To do: The lines from the start of the data through the line with "Co-folded model of" are to be returned verbatim; all later lines are to be omitted.

*** Stored data

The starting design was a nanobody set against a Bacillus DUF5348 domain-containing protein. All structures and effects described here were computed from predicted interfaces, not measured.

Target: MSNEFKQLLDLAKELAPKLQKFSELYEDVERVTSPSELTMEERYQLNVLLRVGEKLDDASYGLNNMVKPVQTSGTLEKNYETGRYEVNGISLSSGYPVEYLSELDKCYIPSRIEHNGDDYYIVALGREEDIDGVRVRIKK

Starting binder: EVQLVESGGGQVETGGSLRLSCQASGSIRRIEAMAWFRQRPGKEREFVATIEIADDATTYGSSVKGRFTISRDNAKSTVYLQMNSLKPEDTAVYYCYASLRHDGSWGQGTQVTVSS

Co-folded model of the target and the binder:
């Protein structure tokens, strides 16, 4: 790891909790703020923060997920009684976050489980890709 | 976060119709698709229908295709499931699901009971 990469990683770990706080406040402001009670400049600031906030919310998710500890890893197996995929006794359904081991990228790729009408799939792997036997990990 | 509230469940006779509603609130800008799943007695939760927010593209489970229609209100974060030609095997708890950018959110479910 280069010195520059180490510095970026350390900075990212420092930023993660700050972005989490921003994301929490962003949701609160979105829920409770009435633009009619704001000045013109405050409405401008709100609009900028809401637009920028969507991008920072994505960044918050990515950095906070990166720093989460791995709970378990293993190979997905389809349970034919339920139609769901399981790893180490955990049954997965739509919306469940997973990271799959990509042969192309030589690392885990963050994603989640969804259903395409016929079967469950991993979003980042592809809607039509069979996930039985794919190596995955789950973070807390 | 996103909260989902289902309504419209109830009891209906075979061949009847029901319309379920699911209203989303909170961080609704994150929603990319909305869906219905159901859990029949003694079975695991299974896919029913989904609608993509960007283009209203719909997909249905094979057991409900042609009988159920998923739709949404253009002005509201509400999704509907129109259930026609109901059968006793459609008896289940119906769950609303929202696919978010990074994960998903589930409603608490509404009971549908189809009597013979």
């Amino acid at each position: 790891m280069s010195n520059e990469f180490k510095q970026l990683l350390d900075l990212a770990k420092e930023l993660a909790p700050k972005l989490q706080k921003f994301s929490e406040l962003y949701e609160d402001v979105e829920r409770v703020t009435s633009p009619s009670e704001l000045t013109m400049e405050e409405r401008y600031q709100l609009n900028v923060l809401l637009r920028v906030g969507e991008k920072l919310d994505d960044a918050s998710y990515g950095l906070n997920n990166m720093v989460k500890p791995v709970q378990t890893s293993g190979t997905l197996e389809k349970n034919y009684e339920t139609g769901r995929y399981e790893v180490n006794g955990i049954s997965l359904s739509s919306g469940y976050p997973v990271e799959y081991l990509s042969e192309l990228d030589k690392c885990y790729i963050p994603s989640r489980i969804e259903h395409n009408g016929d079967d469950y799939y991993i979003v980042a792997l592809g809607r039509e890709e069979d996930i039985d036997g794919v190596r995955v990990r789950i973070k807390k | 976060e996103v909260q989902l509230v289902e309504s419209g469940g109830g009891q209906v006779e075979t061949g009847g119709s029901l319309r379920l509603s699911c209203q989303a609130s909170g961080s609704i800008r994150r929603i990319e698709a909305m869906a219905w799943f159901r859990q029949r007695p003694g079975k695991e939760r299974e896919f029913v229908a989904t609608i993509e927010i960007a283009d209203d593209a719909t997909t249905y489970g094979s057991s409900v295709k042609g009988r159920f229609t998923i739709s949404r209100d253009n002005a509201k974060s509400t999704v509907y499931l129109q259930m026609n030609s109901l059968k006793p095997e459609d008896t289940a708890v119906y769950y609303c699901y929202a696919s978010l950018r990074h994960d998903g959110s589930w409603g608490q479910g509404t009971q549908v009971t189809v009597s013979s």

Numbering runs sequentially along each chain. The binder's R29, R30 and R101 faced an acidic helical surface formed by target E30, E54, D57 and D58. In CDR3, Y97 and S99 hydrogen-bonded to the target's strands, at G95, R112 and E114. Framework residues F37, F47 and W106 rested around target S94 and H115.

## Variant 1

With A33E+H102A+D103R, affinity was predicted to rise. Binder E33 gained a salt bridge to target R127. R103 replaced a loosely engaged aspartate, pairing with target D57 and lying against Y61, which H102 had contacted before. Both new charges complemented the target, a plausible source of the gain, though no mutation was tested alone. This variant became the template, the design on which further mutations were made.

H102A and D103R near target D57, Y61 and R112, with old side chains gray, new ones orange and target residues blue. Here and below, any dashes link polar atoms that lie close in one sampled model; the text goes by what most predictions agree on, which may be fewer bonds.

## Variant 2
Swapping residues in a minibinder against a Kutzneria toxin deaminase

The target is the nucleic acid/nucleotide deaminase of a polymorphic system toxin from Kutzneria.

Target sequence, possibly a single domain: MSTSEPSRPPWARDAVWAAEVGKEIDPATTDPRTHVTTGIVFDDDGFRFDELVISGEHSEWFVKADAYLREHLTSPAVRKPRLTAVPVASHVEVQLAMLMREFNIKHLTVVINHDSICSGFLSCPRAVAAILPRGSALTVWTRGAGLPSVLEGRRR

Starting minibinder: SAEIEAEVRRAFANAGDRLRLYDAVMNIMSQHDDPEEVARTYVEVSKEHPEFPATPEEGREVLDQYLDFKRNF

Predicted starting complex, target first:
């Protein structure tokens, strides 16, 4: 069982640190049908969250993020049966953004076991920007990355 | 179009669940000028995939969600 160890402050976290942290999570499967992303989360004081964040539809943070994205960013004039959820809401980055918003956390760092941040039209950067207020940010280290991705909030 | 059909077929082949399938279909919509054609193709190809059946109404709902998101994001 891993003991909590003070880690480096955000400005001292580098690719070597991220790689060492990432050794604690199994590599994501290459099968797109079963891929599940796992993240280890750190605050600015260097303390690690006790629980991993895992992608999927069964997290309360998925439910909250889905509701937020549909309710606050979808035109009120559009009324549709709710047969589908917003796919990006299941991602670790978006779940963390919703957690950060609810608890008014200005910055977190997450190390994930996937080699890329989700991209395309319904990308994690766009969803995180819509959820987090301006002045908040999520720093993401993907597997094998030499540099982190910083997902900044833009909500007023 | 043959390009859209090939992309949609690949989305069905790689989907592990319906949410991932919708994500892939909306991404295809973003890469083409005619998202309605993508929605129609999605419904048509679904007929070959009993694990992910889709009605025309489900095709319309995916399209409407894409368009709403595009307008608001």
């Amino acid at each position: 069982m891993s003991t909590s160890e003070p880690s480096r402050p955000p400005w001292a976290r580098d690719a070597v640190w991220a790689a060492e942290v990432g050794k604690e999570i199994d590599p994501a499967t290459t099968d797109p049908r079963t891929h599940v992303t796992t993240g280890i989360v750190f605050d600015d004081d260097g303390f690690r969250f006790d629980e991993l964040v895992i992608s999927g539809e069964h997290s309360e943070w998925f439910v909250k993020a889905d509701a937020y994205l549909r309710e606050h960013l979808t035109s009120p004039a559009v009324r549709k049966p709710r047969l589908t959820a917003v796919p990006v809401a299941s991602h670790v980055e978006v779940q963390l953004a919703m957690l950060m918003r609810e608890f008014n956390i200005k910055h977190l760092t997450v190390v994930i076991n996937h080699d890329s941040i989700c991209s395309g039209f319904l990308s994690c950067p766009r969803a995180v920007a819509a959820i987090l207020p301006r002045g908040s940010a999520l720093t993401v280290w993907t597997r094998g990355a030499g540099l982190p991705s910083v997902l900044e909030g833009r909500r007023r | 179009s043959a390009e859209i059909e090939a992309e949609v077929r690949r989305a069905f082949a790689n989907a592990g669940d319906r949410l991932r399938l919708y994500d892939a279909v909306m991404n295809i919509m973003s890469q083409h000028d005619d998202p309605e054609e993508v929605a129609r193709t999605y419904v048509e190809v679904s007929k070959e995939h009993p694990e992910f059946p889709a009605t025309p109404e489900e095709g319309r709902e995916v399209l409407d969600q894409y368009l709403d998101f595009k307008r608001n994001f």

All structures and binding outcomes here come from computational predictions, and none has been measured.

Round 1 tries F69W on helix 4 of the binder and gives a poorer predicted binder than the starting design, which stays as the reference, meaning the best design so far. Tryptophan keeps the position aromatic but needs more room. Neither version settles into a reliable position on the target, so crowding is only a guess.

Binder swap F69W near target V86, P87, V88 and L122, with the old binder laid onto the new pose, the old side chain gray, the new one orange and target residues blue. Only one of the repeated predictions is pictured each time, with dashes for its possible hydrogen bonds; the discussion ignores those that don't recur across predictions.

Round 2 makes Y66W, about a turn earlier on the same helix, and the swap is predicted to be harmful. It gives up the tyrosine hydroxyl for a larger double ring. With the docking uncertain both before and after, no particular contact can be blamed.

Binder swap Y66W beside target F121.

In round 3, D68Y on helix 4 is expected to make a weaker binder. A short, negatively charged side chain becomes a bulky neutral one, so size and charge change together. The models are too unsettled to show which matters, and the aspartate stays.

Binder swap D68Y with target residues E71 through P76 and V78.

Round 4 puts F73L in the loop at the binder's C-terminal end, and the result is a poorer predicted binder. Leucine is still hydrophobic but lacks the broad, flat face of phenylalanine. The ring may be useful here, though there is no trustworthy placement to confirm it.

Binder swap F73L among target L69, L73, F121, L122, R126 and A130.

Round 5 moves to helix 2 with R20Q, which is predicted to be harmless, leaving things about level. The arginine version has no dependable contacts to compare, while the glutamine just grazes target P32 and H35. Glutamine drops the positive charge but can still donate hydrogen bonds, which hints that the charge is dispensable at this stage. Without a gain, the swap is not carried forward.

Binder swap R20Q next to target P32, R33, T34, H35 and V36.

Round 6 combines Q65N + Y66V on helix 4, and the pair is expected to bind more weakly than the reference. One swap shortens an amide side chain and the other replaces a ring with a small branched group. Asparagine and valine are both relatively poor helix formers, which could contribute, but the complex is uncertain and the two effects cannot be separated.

******

Answer area:
The starting design was a nanobody set against a Bacillus DUF5348 domain-containing protein. All structures and effects described here were computed from predicted interfaces, not measured.

Target: MSNEFKQLLDLAKELAPKLQKFSELYEDVERVTSPSELTMEERYQLNVLLRVGEKLDDASYGLNNMVKPVQTSGTLEKNYETGRYEVNGISLSSGYPVEYLSELDKCYIPSRIEHNGDDYYIVALGREEDIDGVRVRIKK

Starting binder: EVQLVESGGGQVETGGSLRLSCQASGSIRRIEAMAWFRQRPGKEREFVATIEIADDATTYGSSVKGRFTISRDNAKSTVYLQMNSLKPEDTAVYYCYASLRHDGSWGQGTQVTVSS

Co-folded model of the target and the binder:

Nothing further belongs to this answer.